My primary external assessment was winning the Paul Allen Foundation's $25,000 prize for the best distance learning course. I've invested part of this into better computers and in a graphic make over for the site. Pedagogical initiatives such as perfection-based grading and market-based peer assessment have been widely commented on in educational conferences and the internet.

Explain your role as an advisor and/or director of student projects or theses. Explore different "out of class" ways in which you see yourself making important teaching contributions.

My role tends to be as a guide and coach, not as director. This is best typified by the semester projects which are specifically designed to empower students as active change agents (e.g. "make the world a better place") instead of as passive vessels (e.g. complainers).

Using coordination technology to education is entirely original and unique. Most web-based education provides exploration-style interfaces; typically a syllabus, web-based readings, and a chat or discussion tool. I tried this early in this course and discovered that busy students do not have the time for unstructured exploration and reading what other students have to say about a topic.
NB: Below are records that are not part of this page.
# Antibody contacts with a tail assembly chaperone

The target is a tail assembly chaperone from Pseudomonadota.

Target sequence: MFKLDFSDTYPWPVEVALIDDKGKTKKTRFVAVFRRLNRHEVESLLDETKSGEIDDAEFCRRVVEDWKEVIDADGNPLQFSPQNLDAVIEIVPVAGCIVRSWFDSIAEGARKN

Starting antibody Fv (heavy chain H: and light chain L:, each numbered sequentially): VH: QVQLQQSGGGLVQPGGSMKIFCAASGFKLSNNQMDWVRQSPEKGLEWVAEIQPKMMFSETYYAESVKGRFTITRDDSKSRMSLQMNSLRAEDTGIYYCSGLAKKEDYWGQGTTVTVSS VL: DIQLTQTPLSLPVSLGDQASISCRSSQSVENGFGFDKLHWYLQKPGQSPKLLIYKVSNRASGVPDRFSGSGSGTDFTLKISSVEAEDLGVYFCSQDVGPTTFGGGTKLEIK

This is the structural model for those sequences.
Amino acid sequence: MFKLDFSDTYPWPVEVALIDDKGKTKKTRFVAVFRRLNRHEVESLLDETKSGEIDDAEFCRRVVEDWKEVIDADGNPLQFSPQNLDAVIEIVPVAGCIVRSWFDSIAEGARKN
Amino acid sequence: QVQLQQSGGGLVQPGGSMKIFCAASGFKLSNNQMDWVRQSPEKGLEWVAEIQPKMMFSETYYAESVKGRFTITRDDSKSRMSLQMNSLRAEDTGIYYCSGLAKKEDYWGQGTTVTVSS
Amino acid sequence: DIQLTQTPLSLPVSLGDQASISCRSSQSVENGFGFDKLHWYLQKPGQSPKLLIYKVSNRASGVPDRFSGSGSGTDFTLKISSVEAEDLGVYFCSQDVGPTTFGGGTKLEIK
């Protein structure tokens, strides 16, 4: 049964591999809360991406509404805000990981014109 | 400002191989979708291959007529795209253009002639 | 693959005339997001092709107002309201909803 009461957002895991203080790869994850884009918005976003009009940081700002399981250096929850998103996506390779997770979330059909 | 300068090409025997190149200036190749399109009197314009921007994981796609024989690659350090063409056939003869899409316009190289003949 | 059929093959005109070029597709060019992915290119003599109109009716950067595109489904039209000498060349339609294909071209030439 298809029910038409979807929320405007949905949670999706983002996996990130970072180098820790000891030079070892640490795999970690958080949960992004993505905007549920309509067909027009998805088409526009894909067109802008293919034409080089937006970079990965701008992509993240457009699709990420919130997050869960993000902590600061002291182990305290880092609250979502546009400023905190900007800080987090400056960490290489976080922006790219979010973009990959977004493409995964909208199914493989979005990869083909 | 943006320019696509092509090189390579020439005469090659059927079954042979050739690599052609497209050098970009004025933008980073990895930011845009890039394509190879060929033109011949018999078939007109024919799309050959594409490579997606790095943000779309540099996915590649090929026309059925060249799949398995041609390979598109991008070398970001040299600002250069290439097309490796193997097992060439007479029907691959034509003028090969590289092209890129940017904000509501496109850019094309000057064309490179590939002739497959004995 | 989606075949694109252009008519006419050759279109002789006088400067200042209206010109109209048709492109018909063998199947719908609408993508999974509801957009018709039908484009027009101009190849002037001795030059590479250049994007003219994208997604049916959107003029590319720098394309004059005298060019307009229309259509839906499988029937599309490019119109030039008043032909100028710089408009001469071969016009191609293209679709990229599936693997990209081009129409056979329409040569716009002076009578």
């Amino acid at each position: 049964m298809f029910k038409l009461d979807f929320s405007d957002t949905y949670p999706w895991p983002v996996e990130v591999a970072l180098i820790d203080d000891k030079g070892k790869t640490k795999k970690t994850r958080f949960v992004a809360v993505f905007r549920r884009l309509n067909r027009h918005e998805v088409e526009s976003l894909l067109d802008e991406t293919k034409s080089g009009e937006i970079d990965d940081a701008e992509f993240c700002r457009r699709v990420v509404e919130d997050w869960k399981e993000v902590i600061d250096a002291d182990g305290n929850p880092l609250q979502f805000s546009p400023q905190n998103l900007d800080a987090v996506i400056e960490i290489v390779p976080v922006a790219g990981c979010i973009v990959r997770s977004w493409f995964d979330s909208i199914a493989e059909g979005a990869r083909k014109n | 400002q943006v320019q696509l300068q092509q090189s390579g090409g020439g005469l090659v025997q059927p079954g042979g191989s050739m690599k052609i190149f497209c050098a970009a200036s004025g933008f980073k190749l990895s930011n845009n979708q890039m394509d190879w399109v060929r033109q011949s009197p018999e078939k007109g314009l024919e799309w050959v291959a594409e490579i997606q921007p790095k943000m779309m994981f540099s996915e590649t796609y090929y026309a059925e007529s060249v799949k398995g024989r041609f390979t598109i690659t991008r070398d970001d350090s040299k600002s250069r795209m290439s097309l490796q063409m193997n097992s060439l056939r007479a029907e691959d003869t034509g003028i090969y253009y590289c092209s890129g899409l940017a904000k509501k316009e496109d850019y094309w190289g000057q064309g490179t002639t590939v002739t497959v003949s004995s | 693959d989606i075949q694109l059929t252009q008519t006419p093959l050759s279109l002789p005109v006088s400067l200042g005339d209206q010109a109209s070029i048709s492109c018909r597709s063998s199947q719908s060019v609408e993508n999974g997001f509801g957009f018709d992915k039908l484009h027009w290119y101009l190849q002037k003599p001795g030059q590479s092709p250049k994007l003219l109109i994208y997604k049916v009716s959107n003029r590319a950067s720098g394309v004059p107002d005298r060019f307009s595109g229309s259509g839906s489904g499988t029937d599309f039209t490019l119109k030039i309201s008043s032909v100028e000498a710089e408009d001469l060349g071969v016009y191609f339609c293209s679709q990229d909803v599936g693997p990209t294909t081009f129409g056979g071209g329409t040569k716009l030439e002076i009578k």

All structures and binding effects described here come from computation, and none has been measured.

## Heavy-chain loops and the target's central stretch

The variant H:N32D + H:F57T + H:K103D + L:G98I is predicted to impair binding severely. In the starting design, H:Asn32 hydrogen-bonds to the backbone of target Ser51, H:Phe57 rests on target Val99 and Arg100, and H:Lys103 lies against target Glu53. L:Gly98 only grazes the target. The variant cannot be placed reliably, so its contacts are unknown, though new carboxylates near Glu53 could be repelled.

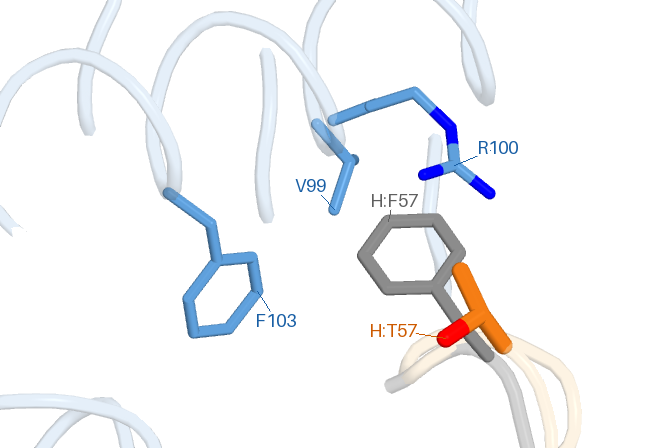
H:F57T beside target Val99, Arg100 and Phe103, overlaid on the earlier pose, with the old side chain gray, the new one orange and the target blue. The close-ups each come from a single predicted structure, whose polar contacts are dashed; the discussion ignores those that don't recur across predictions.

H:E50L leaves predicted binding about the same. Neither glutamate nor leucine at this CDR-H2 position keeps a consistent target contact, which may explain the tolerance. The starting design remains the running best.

This led to the far more structured approach that I use now. The coordination technology simply compares what each student has accomplished with the course agenda and presents only they must do next to succeed.

On the pedagogical side, perfection-based grading and market-based peer assessment also seem to be original and unique, at least within academia.

Finally, the interdisciplinary emphasis of this course seems to be completely original. This is based on my personal conviction that the ongoing disputes between "academic rigor" versus "relevance to industry" factions are fundamentally misguided and wrong. I've tried to show that both training and education can be delivered in a single course without diminishing either. For example, most students sign up expecting a course in html coding tricks. But they soon discover that the course spends as much time on philosophy (what is quality?) and on interpersonal relationships (group dynamics). Based on student feedback, this seems to be a winning formula that I'd love to see more widely adopted, both within academia and within industry.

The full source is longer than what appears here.